-- Opening Marker --

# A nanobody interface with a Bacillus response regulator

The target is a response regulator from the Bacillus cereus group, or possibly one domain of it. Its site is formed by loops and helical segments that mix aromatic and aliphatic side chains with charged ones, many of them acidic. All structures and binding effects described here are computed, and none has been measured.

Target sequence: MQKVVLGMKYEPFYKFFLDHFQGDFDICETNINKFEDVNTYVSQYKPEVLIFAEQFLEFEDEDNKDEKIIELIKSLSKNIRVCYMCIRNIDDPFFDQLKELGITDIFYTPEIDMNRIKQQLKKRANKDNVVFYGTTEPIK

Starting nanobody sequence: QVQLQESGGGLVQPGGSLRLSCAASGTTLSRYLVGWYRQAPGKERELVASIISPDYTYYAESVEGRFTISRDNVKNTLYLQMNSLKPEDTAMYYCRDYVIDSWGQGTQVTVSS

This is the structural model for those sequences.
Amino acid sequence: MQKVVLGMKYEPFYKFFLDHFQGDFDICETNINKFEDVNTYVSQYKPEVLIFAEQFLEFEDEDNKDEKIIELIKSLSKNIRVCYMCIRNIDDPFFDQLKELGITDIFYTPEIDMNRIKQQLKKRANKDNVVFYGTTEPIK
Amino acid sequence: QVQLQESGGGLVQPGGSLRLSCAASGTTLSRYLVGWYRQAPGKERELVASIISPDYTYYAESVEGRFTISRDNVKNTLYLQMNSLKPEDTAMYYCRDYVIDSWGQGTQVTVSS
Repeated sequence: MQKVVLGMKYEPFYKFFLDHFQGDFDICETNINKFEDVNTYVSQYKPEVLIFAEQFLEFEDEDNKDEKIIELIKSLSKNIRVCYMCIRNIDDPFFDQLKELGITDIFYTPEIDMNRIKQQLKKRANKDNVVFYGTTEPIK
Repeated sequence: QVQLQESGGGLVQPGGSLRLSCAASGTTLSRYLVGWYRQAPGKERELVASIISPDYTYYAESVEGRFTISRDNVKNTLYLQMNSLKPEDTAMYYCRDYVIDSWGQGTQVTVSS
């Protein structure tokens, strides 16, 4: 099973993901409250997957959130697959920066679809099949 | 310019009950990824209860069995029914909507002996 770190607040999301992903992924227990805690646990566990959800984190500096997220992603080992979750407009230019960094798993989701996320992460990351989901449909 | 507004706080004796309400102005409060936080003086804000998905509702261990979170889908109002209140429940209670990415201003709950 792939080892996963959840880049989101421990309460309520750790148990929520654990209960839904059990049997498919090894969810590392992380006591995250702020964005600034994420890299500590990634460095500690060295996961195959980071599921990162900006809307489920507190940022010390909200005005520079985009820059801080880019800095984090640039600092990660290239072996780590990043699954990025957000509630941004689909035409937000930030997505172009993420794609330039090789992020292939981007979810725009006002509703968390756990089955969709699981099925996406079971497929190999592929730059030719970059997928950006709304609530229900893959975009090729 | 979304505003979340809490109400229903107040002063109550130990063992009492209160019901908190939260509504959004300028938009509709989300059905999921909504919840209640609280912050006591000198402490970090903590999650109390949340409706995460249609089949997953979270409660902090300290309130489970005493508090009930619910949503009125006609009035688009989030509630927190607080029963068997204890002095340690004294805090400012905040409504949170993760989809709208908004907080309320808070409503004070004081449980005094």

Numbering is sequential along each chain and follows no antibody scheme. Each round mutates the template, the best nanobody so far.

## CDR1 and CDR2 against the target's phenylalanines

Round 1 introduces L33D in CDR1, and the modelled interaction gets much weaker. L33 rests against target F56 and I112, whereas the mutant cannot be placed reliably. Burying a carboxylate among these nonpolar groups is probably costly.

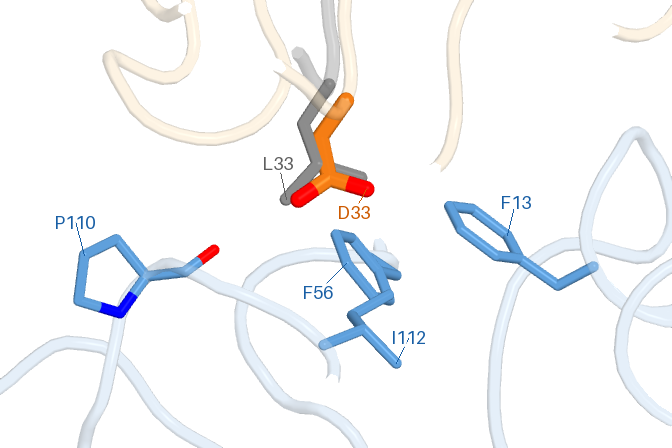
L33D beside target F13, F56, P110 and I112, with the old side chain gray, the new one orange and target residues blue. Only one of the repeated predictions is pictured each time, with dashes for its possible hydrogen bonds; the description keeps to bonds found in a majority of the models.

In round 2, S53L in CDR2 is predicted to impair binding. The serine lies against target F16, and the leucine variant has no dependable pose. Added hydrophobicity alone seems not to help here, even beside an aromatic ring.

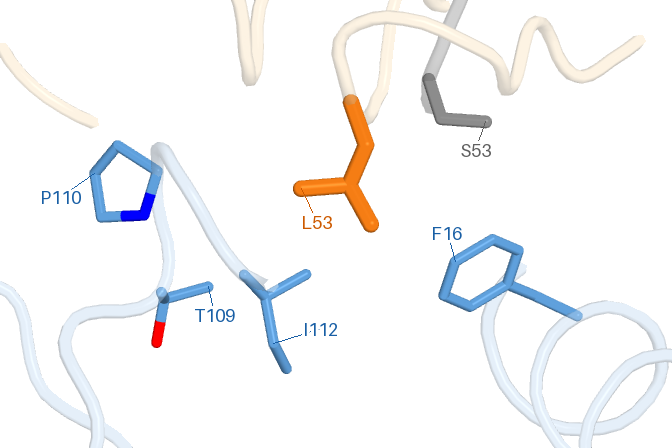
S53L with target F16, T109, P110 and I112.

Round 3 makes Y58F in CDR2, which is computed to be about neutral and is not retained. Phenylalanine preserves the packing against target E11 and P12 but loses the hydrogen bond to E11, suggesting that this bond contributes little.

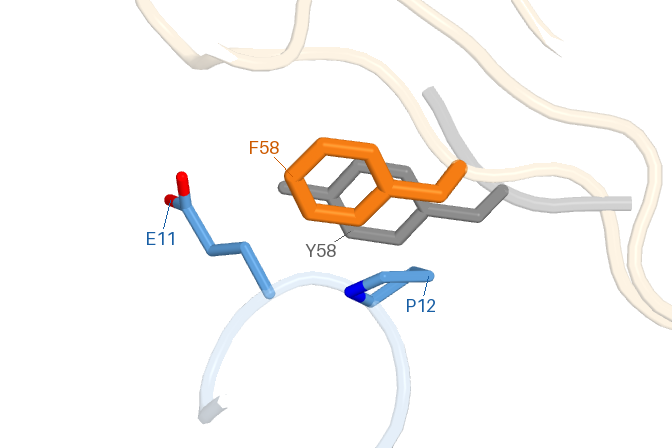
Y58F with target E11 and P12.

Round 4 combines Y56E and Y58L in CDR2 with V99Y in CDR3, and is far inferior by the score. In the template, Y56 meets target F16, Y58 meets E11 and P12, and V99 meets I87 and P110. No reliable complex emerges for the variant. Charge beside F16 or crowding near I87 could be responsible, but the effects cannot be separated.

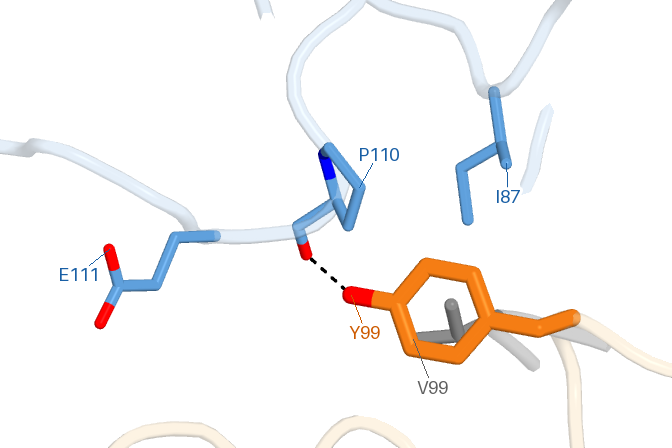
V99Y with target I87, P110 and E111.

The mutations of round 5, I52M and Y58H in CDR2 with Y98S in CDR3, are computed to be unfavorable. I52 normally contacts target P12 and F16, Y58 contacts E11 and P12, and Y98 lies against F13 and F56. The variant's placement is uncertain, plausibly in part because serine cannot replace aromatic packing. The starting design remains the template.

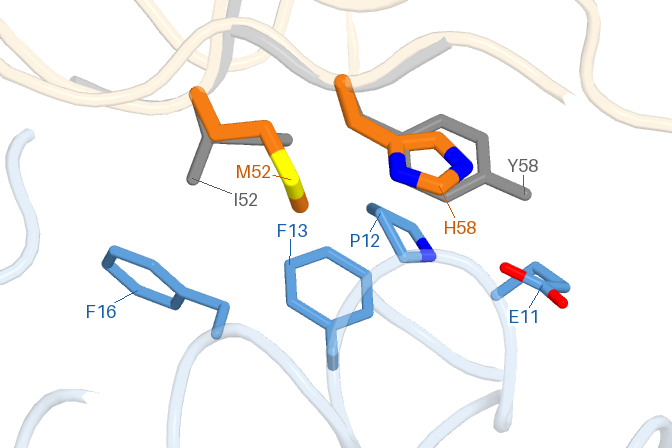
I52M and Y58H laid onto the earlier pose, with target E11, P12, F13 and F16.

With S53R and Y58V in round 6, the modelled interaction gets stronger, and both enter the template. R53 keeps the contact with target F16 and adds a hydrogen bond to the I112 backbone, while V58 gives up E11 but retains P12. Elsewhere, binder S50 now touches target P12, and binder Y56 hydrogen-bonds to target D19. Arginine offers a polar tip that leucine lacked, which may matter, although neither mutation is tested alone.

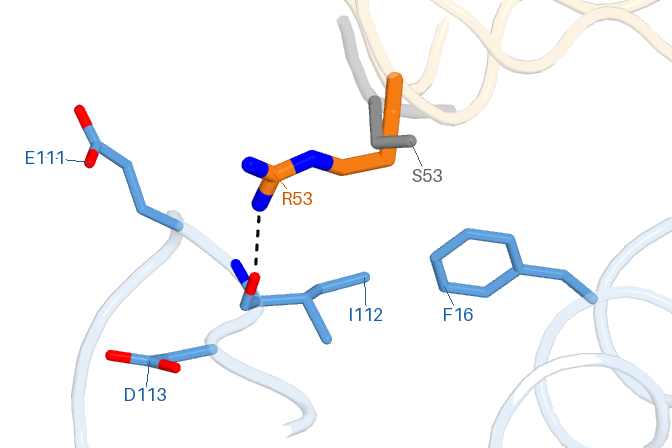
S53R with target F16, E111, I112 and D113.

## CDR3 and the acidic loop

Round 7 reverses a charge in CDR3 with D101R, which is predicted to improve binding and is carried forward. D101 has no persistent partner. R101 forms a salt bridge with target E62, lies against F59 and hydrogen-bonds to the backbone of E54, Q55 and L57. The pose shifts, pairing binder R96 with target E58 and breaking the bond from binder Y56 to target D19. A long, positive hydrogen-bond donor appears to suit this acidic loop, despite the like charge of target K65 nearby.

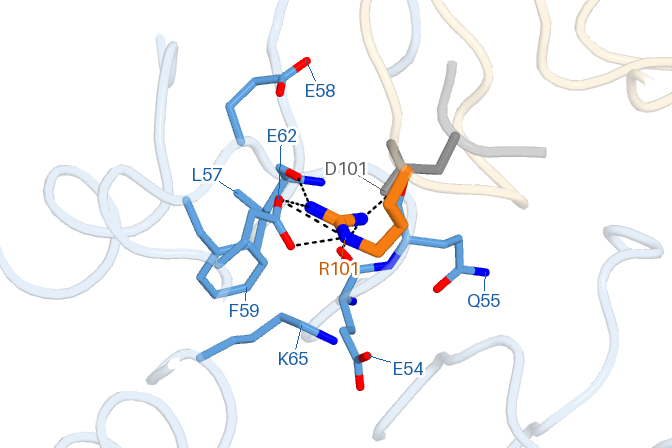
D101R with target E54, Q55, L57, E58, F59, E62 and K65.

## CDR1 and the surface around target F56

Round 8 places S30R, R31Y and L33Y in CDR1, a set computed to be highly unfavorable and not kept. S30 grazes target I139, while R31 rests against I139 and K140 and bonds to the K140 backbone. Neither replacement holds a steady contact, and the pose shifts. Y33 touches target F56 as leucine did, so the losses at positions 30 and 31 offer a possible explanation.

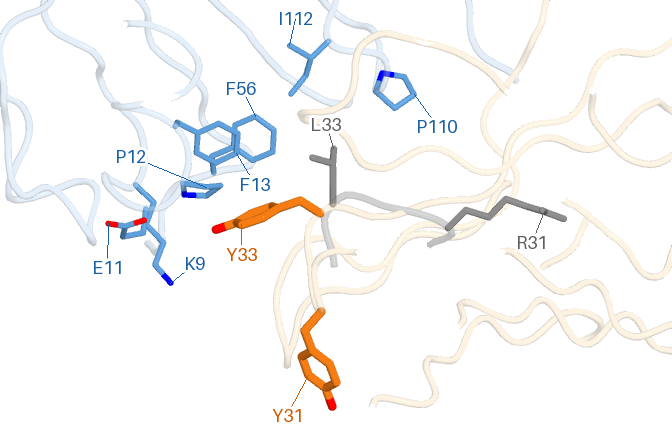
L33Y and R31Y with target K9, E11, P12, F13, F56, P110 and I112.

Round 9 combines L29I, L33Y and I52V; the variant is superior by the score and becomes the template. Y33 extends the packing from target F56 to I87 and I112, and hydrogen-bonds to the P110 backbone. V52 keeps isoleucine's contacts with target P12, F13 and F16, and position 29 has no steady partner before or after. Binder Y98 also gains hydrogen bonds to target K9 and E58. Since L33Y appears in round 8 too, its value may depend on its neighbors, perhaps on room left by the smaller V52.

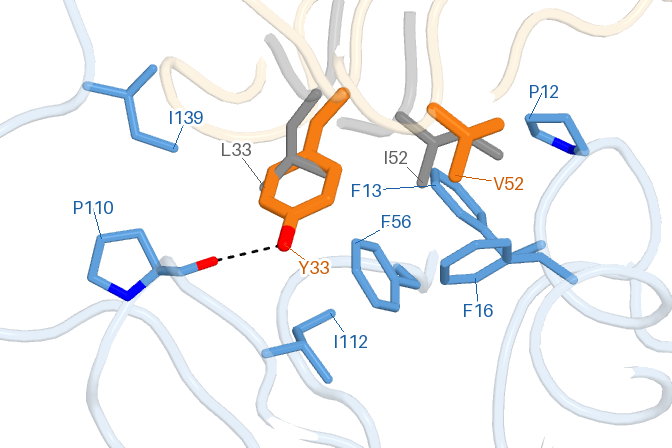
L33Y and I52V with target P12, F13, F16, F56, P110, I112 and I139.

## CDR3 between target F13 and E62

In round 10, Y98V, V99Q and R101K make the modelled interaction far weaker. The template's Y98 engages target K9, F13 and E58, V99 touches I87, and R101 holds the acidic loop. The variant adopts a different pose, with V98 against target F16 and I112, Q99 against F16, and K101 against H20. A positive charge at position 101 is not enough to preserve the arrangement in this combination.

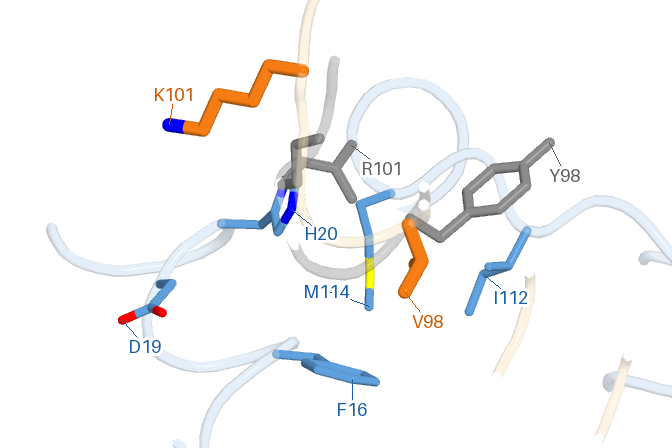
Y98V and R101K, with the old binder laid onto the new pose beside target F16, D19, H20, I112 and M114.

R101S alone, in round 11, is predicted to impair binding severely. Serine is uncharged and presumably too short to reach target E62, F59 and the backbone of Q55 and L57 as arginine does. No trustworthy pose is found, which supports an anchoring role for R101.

-- Closing Marker --
-- Opening Marker --

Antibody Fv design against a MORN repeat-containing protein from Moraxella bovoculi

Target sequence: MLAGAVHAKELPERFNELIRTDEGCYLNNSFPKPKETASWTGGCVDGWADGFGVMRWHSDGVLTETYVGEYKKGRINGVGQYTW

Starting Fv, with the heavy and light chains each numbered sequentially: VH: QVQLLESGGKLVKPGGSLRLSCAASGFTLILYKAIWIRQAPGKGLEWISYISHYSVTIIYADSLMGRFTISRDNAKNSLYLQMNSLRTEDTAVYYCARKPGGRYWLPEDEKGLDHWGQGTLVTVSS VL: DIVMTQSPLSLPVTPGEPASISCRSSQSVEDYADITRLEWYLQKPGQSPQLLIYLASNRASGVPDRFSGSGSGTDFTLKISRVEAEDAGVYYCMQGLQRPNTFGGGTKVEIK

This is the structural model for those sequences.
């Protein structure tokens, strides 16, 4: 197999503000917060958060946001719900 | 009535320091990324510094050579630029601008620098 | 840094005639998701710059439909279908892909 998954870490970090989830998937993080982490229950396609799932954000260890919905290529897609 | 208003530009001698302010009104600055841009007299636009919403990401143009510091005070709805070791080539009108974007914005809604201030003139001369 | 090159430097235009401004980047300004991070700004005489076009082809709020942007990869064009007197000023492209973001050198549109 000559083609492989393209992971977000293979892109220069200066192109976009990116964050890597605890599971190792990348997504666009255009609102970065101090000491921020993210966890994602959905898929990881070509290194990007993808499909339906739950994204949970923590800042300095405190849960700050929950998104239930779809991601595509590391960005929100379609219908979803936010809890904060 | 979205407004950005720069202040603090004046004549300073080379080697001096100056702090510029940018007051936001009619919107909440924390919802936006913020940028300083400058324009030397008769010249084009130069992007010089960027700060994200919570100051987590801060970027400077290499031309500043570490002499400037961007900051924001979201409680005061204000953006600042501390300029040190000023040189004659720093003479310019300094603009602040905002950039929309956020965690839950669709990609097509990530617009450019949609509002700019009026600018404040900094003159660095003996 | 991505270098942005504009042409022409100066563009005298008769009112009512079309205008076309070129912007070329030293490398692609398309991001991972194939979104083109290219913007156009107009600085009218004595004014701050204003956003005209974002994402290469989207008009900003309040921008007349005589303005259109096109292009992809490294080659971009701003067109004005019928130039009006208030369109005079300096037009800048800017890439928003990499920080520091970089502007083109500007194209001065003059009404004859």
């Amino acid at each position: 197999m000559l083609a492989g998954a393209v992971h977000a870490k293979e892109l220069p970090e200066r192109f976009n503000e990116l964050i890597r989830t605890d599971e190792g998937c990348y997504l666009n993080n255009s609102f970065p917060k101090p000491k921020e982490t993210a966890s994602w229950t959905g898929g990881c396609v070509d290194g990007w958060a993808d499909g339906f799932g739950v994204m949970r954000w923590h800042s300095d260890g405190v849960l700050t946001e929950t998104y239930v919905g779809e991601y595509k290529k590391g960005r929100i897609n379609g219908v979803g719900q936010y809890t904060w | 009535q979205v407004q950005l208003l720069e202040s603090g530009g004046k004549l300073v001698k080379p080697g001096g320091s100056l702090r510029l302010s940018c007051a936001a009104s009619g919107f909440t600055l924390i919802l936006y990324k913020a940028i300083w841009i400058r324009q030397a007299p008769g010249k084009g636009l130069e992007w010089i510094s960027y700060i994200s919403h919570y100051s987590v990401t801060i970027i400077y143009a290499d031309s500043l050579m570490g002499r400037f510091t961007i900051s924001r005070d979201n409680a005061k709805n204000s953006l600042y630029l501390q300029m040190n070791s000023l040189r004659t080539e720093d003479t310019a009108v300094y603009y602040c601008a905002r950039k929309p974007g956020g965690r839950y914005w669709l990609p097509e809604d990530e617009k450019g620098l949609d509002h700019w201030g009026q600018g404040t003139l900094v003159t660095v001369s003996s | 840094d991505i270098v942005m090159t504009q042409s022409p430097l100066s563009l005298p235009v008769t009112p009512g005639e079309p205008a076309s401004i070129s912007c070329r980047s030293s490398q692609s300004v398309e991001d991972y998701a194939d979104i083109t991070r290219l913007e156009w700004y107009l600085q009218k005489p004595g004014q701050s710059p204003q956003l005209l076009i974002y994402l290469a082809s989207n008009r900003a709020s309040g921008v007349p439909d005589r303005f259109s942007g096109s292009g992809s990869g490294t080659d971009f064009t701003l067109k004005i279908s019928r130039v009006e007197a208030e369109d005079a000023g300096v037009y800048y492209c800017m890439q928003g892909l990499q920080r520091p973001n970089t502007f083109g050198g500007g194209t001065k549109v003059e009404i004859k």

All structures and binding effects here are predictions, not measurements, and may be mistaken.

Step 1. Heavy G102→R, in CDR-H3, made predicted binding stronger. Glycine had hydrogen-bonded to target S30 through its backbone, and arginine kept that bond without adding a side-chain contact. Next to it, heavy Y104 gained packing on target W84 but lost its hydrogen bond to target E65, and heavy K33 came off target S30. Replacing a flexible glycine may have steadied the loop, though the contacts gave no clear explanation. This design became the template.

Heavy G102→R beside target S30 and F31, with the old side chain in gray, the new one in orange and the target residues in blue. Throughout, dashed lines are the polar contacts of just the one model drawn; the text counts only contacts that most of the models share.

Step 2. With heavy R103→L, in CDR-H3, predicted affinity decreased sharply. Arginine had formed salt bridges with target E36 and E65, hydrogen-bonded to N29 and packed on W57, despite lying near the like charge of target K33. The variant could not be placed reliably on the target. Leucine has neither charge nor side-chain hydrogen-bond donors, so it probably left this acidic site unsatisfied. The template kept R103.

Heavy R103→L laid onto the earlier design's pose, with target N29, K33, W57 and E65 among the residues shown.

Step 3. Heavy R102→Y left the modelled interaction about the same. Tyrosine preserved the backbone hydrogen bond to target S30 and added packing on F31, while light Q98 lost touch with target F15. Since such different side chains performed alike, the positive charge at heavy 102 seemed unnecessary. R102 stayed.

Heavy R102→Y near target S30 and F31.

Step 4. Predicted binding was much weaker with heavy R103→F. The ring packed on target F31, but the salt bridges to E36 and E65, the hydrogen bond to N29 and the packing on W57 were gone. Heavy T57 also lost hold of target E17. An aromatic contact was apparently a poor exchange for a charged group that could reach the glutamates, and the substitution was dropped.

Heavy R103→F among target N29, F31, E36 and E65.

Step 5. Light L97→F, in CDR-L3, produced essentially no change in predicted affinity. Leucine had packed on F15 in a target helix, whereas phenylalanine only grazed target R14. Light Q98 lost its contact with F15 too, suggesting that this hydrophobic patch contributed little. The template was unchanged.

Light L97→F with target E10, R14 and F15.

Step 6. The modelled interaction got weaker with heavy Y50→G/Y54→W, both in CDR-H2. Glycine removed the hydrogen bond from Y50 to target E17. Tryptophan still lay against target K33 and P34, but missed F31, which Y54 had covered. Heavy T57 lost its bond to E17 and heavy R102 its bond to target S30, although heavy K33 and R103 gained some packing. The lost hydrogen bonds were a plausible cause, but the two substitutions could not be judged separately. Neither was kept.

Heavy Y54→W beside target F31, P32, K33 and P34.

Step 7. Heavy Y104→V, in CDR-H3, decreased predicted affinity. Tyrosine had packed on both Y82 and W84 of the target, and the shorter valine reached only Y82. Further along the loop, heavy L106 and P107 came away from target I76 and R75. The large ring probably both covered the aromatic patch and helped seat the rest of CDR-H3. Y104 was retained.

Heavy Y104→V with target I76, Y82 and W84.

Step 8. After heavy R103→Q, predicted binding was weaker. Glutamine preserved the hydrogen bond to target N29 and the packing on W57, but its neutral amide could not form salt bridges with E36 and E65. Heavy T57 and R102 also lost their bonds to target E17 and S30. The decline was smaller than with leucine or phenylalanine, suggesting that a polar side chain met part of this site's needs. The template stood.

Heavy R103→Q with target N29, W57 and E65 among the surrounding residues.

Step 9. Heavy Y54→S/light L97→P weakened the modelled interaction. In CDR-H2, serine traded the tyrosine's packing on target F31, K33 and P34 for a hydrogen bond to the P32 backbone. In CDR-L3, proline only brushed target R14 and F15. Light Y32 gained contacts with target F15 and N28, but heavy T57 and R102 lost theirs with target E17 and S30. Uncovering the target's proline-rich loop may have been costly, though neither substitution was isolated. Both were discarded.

-- Closing Marker --

Problem details
Only lines holding the word "whereas" belong in the answer; copy all of them from the records.

Response below
Round 1 introduces L33D in CDR1, and the modelled interaction gets much weaker. L33 rests against target F56 and I112, whereas the mutant cannot be placed reliably. Burying a carboxylate among these nonpolar groups is probably costly.
Step 5. Light L97→F, in CDR-L3, produced essentially no change in predicted affinity. Leucine had packed on F15 in a target helix, whereas phenylalanine only grazed target R14. Light Q98 lost its contact with F15 too, suggesting that this hydrophobic patch contributed little. The template was unchanged.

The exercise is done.